Er sprach vom „Aufschrei des Planeten“, der um sein Überleben ringe, vom Aufstieg des Extremismus, von weißem Herrschaftsdenken und einheimischem Terrorismus, „die wir konfrontieren müssen und besiegen werden“. Und er verurteilte eine Kultur, in der Fakten manipuliert und erfunden werden. Politik müsse kein „tobendes Feuer“ sein. Und: Die politischen Kräfte, die „uns teilen, sind nicht neu“. Die US-Geschichte sei eine des Ideals von Gleichberechtigung einerseits und des Rassismus und der Angstmache andererseits.

Das kann man nicht überbewerten: Biden hat bei seinem Auftritt und bereits am Vorabend bei einer Gedenkveranstaltung das Leid anerkannt, das die Virus-Pandemie gebracht hat. Mehr als 400.000 Amerikaner sind tot. Für die vorherige Regierung haben diese Toten nicht existiert, es gab keine Trauer, keine Solidarität. Das schuf Raum für wilde Verschwörungstheorien von der Ungefährlichkeit des Virus und der Diktatur des Staates bis hin zu Trumps fixer Idee, dass ihm die Wahl am 3. November gestohlen worden sei.

Man hörte keine Rede mit Programmpunkten, sondern eine Präsentation der mächtigen Symbolik. Der weiße Country und Western-Star Garth Brooks sang die Gospelhymne Amazing Grace, Jennifer Lopez Woody Guthries This Land is your Land und Lady Gaga die Nationalhymne. Schließlich sprach die vielen Zuschauern unbekannte 22-jährige Amanda Gorman ihr nach dem rechtsextremen Sturm auf das Kapitol vollendetes Gedicht The Hill we climb (Der Hügel, auf den wir steigen). Es ist ein Aufruf zum Handeln: Wir werden nicht umkehren.

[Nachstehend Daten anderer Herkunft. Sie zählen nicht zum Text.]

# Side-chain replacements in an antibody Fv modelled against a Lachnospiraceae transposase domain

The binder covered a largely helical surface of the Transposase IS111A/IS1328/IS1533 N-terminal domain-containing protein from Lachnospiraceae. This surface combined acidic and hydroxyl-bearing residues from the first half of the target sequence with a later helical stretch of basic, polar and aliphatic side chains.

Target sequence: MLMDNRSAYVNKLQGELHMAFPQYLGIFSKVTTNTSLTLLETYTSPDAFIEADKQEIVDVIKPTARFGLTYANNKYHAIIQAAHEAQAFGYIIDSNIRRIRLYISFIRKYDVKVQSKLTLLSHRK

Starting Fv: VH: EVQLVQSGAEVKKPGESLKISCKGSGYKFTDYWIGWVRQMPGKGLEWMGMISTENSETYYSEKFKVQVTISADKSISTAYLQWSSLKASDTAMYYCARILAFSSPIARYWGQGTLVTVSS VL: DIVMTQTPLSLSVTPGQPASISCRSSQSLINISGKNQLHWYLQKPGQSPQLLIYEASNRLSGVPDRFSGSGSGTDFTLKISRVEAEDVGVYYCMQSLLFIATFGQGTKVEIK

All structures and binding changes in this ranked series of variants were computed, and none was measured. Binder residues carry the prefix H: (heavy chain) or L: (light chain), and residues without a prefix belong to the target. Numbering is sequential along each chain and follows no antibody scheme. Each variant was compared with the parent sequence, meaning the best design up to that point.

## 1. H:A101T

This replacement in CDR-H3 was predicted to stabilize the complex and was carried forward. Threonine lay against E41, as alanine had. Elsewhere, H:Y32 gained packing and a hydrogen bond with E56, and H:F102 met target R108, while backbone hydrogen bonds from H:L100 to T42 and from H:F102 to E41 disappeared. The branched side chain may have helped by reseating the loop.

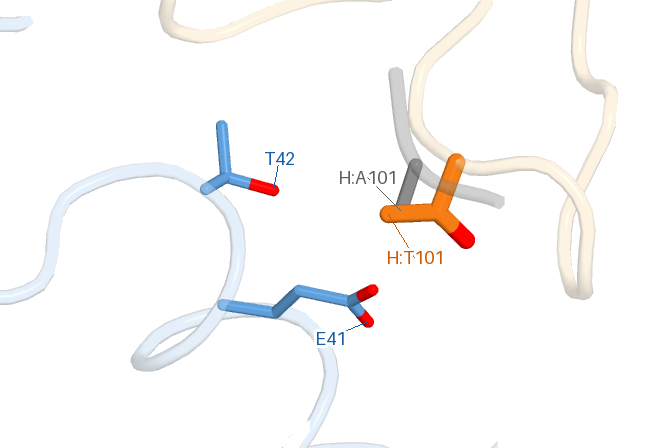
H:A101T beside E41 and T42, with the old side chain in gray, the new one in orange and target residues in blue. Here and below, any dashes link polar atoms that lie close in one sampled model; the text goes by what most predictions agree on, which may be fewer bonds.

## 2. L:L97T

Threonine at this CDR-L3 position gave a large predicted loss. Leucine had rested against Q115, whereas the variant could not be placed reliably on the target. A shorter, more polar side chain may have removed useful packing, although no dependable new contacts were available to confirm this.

Ob das funktionieren wird mit der Einheit? Von Seiten der Republikaner gibt es noch wenige versöhnende Stimmen. Versöhnung durch falsche Kompromisse kann sich Biden nicht leisten. Stunden nach der Vereidigung hat er eine Serie von Entscheidungspapieren unterzeichnet. Den Bau der Mauer an der Grenze zu Mexiko gestoppt und das Einreiseverbot für Menschen aus bestimmten muslimischen Ländern aufgehoben. Die USA sind dem Klimaabkommen von Paris wieder beigetreten. Das Weiße Haus hat den Weiterbau der Keystone XL-Ölpipeline unterbunden. Ein massives Covid-19-Hilfspaket ist entworfen, ebenso eine umfassende Reform der Einwanderungspolitik.

Teilhabe unerlässlich

Die USA würden an einem „historischen Punkt“ von Krise und Herausforderung stehen, sagte der neue Präsident. Für ein besseres Zusammenleben brauche die zerrissenen Nation „ein bisschen Toleranz und Demut“. Das richtet sich gegen den Zeitgeist der vergangenen vier Jahre. Bei all den schönen Worten: US-Amerikaner werden nur mitgehen, wenn sie das Gefühl haben, dass sie wirklich teilhaben an Politik und Wirtschaft.

Die Leute, die Bidens Wahlsieg nicht anerkennen wollen, würden dann an Einfluss verlieren wie auch ihr Anstifter, der nun in Florida residiert. Erste Schritte sind gemacht.